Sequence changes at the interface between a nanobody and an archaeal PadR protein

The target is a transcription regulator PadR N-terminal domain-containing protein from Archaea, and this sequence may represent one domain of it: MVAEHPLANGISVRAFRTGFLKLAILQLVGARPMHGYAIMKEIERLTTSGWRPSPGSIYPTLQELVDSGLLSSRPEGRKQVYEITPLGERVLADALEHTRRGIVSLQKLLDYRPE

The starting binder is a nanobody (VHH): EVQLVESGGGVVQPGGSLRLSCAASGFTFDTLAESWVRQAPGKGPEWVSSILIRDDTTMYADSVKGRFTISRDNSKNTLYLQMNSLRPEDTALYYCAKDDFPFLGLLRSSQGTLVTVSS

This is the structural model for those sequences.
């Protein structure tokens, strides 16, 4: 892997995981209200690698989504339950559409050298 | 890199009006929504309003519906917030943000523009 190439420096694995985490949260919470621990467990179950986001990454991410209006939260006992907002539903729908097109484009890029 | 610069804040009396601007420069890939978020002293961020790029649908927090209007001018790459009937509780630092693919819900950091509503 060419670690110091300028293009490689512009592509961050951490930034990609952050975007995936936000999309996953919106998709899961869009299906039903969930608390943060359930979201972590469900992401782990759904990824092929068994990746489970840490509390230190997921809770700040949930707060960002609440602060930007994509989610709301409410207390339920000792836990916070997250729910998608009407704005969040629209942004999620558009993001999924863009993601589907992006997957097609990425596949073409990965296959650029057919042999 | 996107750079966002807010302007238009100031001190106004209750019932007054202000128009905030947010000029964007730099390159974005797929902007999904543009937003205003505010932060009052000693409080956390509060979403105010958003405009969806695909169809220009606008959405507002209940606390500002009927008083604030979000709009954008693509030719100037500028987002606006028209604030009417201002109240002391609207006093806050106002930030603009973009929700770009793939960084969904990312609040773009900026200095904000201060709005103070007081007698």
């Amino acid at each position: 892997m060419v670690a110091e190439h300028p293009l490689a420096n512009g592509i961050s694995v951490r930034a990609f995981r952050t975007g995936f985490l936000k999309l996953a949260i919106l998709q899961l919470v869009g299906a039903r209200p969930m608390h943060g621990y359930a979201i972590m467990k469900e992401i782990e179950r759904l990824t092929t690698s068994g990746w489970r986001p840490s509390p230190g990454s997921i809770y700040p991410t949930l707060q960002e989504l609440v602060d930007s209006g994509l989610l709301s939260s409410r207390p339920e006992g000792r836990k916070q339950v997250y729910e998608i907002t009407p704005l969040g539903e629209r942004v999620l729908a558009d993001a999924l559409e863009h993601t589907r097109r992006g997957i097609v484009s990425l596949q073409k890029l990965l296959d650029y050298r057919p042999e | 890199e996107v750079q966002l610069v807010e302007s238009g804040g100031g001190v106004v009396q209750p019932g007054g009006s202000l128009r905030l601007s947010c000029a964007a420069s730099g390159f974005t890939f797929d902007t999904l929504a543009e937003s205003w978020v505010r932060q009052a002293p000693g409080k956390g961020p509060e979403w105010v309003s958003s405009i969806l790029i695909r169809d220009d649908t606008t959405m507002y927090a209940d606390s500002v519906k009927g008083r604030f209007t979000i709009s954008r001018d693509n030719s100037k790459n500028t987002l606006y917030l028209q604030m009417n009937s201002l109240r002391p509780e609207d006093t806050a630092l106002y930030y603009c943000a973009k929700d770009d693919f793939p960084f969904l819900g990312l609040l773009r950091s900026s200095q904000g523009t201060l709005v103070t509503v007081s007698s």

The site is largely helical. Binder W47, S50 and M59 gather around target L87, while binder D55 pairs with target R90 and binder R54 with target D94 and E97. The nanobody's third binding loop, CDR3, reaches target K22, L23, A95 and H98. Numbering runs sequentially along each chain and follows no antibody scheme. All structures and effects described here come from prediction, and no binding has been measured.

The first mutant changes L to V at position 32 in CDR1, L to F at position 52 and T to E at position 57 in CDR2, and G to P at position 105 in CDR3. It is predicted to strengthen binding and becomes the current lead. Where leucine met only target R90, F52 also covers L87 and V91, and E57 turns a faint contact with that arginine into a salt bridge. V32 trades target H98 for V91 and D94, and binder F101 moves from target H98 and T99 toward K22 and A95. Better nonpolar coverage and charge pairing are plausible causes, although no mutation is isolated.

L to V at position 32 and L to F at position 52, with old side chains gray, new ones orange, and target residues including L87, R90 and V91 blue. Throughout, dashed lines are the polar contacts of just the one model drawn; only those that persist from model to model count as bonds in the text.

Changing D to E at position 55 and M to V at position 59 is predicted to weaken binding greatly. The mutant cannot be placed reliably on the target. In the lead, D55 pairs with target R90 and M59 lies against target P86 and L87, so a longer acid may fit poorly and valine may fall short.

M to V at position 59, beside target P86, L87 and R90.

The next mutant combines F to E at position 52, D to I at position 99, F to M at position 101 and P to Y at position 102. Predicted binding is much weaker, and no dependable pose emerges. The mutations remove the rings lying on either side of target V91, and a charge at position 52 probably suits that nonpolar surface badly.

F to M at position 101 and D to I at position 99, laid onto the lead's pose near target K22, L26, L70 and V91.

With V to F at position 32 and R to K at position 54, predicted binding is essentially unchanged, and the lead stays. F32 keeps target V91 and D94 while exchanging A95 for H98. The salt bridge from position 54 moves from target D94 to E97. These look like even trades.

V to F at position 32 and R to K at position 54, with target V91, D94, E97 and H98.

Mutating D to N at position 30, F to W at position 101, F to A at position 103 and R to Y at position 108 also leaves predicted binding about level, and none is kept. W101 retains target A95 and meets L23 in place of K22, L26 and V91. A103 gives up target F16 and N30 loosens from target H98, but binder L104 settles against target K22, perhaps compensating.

^^^^^^^^^^^^^^^^

● **ASSIGNED TASK**
The entire listing needs to be output again, exactly, please.

● **TASK RESULT**
Sequence changes at the interface between a nanobody and an archaeal PadR protein

The target is a transcription regulator PadR N-terminal domain-containing protein from Archaea, and this sequence may represent one domain of it: MVAEHPLANGISVRAFRTGFLKLAILQLVGARPMHGYAIMKEIERLTTSGWRPSPGSIYPTLQELVDSGLLSSRPEGRKQVYEITPLGERVLADALEHTRRGIVSLQKLLDYRPE

The starting binder is a nanobody (VHH): EVQLVESGGGVVQPGGSLRLSCAASGFTFDTLAESWVRQAPGKGPEWVSSILIRDDTTMYADSVKGRFTISRDNSKNTLYLQMNSLRPEDTALYYCAKDDFPFLGLLRSSQGTLVTVSS

This is the structural model for those sequences.
């Protein structure tokens, strides 16, 4: 892997995981209200690698989504339950559409050298 | 890199009006929504309003519906917030943000523009 190439420096694995985490949260919470621990467990179950986001990454991410209006939260006992907002539903729908097109484009890029 | 610069804040009396601007420069890939978020002293961020790029649908927090209007001018790459009937509780630092693919819900950091509503 060419670690110091300028293009490689512009592509961050951490930034990609952050975007995936936000999309996953919106998709899961869009299906039903969930608390943060359930979201972590469900992401782990759904990824092929068994990746489970840490509390230190997921809770700040949930707060960002609440602060930007994509989610709301409410207390339920000792836990916070997250729910998608009407704005969040629209942004999620558009993001999924863009993601589907992006997957097609990425596949073409990965296959650029057919042999 | 996107750079966002807010302007238009100031001190106004209750019932007054202000128009905030947010000029964007730099390159974005797929902007999904543009937003205003505010932060009052000693409080956390509060979403105010958003405009969806695909169809220009606008959405507002209940606390500002009927008083604030979000709009954008693509030719100037500028987002606006028209604030009417201002109240002391609207006093806050106002930030603009973009929700770009793939960084969904990312609040773009900026200095904000201060709005103070007081007698």
């Amino acid at each position: 892997m060419v670690a110091e190439h300028p293009l490689a420096n512009g592509i961050s694995v951490r930034a990609f995981r952050t975007g995936f985490l936000k999309l996953a949260i919106l998709q899961l919470v869009g299906a039903r209200p969930m608390h943060g621990y359930a979201i972590m467990k469900e992401i782990e179950r759904l990824t092929t690698s068994g990746w489970r986001p840490s509390p230190g990454s997921i809770y700040p991410t949930l707060q960002e989504l609440v602060d930007s209006g994509l989610l709301s939260s409410r207390p339920e006992g000792r836990k916070q339950v997250y729910e998608i907002t009407p704005l969040g539903e629209r942004v999620l729908a558009d993001a999924l559409e863009h993601t589907r097109r992006g997957i097609v484009s990425l596949q073409k890029l990965l296959d650029y050298r057919p042999e | 890199e996107v750079q966002l610069v807010e302007s238009g804040g100031g001190v106004v009396q209750p019932g007054g009006s202000l128009r905030l601007s947010c000029a964007a420069s730099g390159f974005t890939f797929d902007t999904l929504a543009e937003s205003w978020v505010r932060q009052a002293p000693g409080k956390g961020p509060e979403w105010v309003s958003s405009i969806l790029i695909r169809d220009d649908t606008t959405m507002y927090a209940d606390s500002v519906k009927g008083r604030f209007t979000i709009s954008r001018d693509n030719s100037k790459n500028t987002l606006y917030l028209q604030m009417n009937s201002l109240r002391p509780e609207d006093t806050a630092l106002y930030y603009c943000a973009k929700d770009d693919f793939p960084f969904l819900g990312l609040l773009r950091s900026s200095q904000g523009t201060l709005v103070t509503v007081s007698s």

The site is largely helical. Binder W47, S50 and M59 gather around target L87, while binder D55 pairs with target R90 and binder R54 with target D94 and E97. The nanobody's third binding loop, CDR3, reaches target K22, L23, A95 and H98. Numbering runs sequentially along each chain and follows no antibody scheme. All structures and effects described here come from prediction, and no binding has been measured.

The first mutant changes L to V at position 32 in CDR1, L to F at position 52 and T to E at position 57 in CDR2, and G to P at position 105 in CDR3. It is predicted to strengthen binding and becomes the current lead. Where leucine met only target R90, F52 also covers L87 and V91, and E57 turns a faint contact with that arginine into a salt bridge. V32 trades target H98 for V91 and D94, and binder F101 moves from target H98 and T99 toward K22 and A95. Better nonpolar coverage and charge pairing are plausible causes, although no mutation is isolated.

L to V at position 32 and L to F at position 52, with old side chains gray, new ones orange, and target residues including L87, R90 and V91 blue. Throughout, dashed lines are the polar contacts of just the one model drawn; only those that persist from model to model count as bonds in the text.

Changing D to E at position 55 and M to V at position 59 is predicted to weaken binding greatly. The mutant cannot be placed reliably on the target. In the lead, D55 pairs with target R90 and M59 lies against target P86 and L87, so a longer acid may fit poorly and valine may fall short.

M to V at position 59, beside target P86, L87 and R90.

The next mutant combines F to E at position 52, D to I at position 99, F to M at position 101 and P to Y at position 102. Predicted binding is much weaker, and no dependable pose emerges. The mutations remove the rings lying on either side of target V91, and a charge at position 52 probably suits that nonpolar surface badly.

F to M at position 101 and D to I at position 99, laid onto the lead's pose near target K22, L26, L70 and V91.

With V to F at position 32 and R to K at position 54, predicted binding is essentially unchanged, and the lead stays. F32 keeps target V91 and D94 while exchanging A95 for H98. The salt bridge from position 54 moves from target D94 to E97. These look like even trades.

V to F at position 32 and R to K at position 54, with target V91, D94, E97 and H98.

Mutating D to N at position 30, F to W at position 101, F to A at position 103 and R to Y at position 108 also leaves predicted binding about level, and none is kept. W101 retains target A95 and meets L23 in place of K22, L26 and V91. A103 gives up target F16 and N30 loosens from target H98, but binder L104 settles against target K22, perhaps compensating.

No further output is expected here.